If you want to create a high gear ratio, nothing beats the worm gear. In a worm gear, a threaded shaft engages the teeth on a gear. Each time the shaft spins one revolution, the gear moves one tooth forward. If the gear has 40 teeth, you have a 40:1 gear ratio in a very small package, such as in a windshield wiper.
A mechanical odometer is another place that uses a lot of worm gears.
There are many other ways to use gears. One specialized gear train is called a planetary gear train. Planetary gears solve the following problem. Let's say you want a gear ratio of 6:1 with the input turning in the same direction as the output. One way to create that ratio is with the following three-gear train:
In this train, the blue gear has six times the diameter of the yellow gear (giving a 6:1 ratio). The size of the red gear is not important because it is just there to reverse the direction of rotation so that the blue and yellow gears turn the same way. However, imagine that you want the axis of the output gear to be the same as that of the input gear. A common place where this same-axis capability is needed is in an electric screwdriver. In that case, you can use a planetary gear system, as shown here:
In this gear system, the yellow gear (the sun) engages all three red gears (the planets) simultaneously. All three are attached to a plate (the planet carrier), and they engage the inside of the blue gear (the ring) instead of the outside. Because there are three red gears instead of one, this gear train is extremely rugged. The output shaft is attached to the blue ring gear, and the planet carrier is held stationary -- this gives the same 6:1 gear ratio. You can see a picture of a two-stage planetary gear system on the electric screwdriver page, and a three-stage planetary gear system of the sprinkler page. You also find planetary gear systems inside automatic transmissions.
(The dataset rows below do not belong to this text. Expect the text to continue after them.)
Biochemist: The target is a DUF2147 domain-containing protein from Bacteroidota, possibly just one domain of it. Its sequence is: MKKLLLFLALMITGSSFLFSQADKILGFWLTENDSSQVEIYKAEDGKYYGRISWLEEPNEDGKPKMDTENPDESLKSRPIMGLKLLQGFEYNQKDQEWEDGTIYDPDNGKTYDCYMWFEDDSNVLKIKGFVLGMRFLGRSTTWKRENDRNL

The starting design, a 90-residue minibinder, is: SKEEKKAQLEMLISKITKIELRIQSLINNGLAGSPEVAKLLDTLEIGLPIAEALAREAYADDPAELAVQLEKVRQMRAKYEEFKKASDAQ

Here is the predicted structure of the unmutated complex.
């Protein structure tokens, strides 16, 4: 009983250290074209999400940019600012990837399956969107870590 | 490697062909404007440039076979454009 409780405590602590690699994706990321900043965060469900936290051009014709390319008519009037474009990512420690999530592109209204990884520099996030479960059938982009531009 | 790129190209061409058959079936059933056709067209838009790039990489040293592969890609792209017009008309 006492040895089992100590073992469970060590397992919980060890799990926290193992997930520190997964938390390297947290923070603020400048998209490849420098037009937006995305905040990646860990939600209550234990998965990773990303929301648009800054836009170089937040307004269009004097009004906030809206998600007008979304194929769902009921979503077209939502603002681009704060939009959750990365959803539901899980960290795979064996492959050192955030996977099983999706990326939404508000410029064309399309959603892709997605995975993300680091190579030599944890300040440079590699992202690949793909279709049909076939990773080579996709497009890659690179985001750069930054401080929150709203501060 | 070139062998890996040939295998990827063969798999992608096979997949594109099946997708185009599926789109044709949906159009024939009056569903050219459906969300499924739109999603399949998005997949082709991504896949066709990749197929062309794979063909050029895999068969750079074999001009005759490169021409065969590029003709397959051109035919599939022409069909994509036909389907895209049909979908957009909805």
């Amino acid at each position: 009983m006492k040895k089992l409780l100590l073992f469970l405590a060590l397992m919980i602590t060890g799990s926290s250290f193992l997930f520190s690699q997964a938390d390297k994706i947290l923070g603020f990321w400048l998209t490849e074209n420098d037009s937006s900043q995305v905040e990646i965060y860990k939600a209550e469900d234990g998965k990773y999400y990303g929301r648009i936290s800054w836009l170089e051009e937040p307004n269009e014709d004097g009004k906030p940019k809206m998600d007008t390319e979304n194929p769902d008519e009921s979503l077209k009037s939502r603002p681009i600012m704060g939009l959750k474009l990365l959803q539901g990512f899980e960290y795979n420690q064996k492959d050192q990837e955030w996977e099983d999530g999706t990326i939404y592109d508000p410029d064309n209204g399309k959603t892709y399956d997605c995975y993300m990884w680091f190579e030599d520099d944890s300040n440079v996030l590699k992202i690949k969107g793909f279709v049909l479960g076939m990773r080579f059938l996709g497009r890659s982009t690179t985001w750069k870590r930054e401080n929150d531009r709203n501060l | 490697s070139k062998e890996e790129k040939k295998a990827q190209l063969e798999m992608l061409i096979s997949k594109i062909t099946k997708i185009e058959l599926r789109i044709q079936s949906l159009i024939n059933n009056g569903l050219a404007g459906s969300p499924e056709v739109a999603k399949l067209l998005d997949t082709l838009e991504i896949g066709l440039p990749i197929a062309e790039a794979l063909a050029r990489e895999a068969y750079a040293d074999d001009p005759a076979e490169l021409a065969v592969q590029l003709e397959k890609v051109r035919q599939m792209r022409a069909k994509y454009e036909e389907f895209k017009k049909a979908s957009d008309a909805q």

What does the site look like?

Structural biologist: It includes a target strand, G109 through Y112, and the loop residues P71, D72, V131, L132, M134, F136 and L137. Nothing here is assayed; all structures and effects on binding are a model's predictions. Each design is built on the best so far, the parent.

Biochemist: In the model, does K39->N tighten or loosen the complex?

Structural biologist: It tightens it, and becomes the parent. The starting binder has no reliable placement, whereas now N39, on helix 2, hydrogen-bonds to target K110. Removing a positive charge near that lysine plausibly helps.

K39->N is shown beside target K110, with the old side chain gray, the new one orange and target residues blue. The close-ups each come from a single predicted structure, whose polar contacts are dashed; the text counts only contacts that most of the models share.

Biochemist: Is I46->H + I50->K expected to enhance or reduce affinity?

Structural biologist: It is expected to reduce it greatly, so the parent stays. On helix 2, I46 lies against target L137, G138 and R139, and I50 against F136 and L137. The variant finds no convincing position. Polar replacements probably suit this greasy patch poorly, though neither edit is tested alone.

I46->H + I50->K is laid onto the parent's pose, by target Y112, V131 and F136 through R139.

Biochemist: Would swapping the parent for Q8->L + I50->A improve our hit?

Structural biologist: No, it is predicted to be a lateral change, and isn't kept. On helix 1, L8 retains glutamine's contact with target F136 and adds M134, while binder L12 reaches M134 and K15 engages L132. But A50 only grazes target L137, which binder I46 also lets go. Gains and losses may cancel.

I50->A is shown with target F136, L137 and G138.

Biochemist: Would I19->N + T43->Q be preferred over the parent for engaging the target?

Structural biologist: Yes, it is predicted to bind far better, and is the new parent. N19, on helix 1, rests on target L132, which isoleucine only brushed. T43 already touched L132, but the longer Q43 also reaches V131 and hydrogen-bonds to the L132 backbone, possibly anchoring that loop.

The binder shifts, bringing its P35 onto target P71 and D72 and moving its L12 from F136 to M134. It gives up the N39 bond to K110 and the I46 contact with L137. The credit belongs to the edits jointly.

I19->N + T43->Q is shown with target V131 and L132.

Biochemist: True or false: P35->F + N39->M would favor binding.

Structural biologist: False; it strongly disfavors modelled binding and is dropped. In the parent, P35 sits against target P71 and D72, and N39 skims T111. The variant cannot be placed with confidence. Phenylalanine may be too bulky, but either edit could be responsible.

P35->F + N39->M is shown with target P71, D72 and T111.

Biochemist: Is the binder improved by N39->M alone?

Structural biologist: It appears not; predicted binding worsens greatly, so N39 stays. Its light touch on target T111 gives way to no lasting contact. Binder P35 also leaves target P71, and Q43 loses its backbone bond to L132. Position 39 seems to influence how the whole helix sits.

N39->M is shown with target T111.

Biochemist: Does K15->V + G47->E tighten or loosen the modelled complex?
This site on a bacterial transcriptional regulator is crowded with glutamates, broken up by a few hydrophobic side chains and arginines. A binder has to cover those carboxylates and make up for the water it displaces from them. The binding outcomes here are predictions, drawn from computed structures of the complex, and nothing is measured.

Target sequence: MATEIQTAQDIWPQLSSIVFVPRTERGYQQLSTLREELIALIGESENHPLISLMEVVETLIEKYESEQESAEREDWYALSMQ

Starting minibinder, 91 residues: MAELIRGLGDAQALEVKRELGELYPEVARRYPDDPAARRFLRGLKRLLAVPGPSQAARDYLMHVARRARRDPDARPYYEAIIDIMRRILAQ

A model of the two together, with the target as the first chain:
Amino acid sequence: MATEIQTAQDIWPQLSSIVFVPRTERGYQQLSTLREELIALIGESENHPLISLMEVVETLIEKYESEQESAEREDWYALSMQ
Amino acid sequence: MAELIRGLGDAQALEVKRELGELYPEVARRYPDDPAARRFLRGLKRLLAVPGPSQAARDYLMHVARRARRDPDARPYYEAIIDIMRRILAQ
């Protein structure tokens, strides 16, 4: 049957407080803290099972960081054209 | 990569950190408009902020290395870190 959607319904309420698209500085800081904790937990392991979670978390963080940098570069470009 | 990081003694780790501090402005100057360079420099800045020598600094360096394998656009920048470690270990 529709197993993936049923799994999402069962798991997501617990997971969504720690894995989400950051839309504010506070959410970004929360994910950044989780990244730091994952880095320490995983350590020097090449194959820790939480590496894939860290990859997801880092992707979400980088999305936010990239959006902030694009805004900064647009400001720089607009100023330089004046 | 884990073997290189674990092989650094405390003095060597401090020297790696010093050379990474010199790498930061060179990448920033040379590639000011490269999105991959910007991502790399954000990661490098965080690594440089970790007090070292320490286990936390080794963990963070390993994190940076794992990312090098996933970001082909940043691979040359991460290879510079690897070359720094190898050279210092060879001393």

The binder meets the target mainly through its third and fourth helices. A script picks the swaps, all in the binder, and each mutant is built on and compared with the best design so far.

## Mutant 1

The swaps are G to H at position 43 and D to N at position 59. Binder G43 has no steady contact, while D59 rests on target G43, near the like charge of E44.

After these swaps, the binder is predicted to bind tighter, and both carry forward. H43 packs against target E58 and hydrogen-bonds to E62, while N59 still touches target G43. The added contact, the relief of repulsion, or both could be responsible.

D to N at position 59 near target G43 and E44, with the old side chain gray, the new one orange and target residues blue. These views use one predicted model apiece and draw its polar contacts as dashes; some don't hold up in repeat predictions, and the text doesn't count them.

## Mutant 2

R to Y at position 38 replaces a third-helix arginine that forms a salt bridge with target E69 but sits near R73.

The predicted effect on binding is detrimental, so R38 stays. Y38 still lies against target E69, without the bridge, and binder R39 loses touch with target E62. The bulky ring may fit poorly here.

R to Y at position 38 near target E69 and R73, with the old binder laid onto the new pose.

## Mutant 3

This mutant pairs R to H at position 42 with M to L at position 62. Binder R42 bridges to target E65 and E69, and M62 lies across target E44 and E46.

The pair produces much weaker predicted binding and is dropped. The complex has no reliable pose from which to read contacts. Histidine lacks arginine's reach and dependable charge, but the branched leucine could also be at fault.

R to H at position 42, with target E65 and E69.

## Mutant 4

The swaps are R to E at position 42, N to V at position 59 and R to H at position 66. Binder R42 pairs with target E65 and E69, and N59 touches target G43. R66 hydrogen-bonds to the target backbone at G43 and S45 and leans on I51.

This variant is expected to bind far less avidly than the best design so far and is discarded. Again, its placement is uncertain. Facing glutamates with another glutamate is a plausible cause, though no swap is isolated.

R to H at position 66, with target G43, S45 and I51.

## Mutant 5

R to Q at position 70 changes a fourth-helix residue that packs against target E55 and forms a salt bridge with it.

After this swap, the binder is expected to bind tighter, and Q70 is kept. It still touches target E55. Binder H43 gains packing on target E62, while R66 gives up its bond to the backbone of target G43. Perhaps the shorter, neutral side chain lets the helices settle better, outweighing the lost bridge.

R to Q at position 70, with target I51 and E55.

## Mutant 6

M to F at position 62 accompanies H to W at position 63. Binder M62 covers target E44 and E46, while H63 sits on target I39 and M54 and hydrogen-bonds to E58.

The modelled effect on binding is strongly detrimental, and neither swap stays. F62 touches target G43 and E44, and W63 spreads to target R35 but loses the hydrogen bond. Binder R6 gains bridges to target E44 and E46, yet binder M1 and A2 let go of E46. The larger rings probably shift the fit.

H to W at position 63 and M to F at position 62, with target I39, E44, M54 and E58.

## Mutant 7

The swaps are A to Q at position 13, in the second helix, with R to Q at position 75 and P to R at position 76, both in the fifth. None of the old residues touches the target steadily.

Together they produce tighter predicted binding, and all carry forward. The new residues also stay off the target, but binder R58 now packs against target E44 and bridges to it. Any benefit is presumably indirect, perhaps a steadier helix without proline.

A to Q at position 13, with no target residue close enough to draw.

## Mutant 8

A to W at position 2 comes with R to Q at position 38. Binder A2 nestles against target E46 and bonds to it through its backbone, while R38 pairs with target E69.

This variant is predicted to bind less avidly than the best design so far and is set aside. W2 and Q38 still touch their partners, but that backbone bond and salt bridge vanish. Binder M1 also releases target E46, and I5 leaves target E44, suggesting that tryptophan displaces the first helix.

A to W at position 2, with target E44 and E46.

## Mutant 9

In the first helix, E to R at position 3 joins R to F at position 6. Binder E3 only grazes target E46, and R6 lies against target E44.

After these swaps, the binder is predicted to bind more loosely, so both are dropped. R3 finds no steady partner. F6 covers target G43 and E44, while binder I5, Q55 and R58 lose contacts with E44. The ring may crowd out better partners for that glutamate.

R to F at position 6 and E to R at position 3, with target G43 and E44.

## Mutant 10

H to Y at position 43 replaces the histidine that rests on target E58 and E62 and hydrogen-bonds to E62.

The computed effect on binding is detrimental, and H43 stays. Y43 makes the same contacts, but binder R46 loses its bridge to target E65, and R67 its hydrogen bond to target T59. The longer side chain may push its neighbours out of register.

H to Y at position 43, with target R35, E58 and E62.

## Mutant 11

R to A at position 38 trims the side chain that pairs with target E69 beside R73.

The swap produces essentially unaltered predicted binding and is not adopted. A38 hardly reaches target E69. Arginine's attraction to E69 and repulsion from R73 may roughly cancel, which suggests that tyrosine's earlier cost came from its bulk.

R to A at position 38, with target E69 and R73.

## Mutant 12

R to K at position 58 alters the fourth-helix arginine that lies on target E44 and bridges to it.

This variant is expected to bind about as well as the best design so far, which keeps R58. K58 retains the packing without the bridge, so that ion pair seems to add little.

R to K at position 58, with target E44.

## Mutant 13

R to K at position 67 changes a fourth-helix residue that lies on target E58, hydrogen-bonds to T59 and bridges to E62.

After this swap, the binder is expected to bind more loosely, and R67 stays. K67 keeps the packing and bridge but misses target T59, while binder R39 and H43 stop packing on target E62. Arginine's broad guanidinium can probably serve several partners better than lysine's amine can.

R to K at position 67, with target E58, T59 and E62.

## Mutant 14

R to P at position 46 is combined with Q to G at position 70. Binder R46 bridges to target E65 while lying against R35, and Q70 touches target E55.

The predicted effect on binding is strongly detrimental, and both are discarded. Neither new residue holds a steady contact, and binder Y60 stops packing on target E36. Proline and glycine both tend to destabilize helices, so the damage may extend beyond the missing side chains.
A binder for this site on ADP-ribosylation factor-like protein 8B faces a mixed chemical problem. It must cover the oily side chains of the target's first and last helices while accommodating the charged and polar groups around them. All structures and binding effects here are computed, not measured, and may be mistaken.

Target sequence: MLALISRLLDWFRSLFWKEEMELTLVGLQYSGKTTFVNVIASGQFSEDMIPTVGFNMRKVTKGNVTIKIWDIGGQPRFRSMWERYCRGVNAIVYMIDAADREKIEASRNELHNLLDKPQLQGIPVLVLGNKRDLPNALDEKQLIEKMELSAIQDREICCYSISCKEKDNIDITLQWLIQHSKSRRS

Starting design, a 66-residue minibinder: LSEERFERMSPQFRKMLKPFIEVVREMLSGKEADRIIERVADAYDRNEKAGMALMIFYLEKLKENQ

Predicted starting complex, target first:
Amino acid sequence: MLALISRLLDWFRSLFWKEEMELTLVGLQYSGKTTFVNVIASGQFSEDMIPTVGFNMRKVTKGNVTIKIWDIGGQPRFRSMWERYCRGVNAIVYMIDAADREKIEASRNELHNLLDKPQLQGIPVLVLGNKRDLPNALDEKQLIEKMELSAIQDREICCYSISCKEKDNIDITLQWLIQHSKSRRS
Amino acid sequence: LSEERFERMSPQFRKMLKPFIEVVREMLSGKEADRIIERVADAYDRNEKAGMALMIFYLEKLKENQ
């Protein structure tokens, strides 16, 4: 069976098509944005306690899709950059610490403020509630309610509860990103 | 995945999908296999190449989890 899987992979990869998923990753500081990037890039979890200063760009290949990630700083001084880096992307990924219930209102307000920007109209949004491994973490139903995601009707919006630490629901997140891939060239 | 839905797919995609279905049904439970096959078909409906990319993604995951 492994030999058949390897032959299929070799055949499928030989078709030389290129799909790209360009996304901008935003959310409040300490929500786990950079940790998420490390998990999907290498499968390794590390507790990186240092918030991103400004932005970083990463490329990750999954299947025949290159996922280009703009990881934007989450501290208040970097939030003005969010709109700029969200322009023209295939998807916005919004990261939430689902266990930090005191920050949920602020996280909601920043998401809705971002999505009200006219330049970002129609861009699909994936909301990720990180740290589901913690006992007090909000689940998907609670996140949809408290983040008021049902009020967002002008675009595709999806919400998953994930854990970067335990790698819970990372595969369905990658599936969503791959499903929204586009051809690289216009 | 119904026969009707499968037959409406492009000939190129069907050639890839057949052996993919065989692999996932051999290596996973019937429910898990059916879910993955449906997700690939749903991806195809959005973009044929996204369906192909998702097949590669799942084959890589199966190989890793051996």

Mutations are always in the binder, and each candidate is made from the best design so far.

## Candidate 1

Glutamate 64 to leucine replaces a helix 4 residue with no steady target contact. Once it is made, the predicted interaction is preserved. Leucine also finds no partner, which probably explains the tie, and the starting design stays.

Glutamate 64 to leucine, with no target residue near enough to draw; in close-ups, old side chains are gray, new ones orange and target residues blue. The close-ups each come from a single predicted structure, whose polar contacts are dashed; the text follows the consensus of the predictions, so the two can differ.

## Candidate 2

Another interesting thing about planetary gearsets is that they can produce different gear ratios depending on which gear you use as the input, which gear you use as the output, and which one you hold still. For instance, if the input is the sun gear, and we hold the ring gear stationary and attach the output shaft to the planet carrier, we get a different gear ratio. In this case, the planet carrier and planets orbit the sun gear, so instead of the sun gear having to spin six times for the planet carrier to make it around once, it has to spin seven times. This is because the planet carrier circled the sun gear once in the same direction as it was spinning, subtracting one revolution from the sun gear. So in this case, we get a 7:1 reduction.
You could rearrange things again, and this time hold the sun gear stationary, take the output from the planet carrier and hook the input up to the ring gear. This would give you a 1.17:1 gear reduction. An automatic transmission uses planetary gearsets to create the different gear ratios, using clutches and brake bands to hold different parts of the gearset stationary and change the inputs and outputs.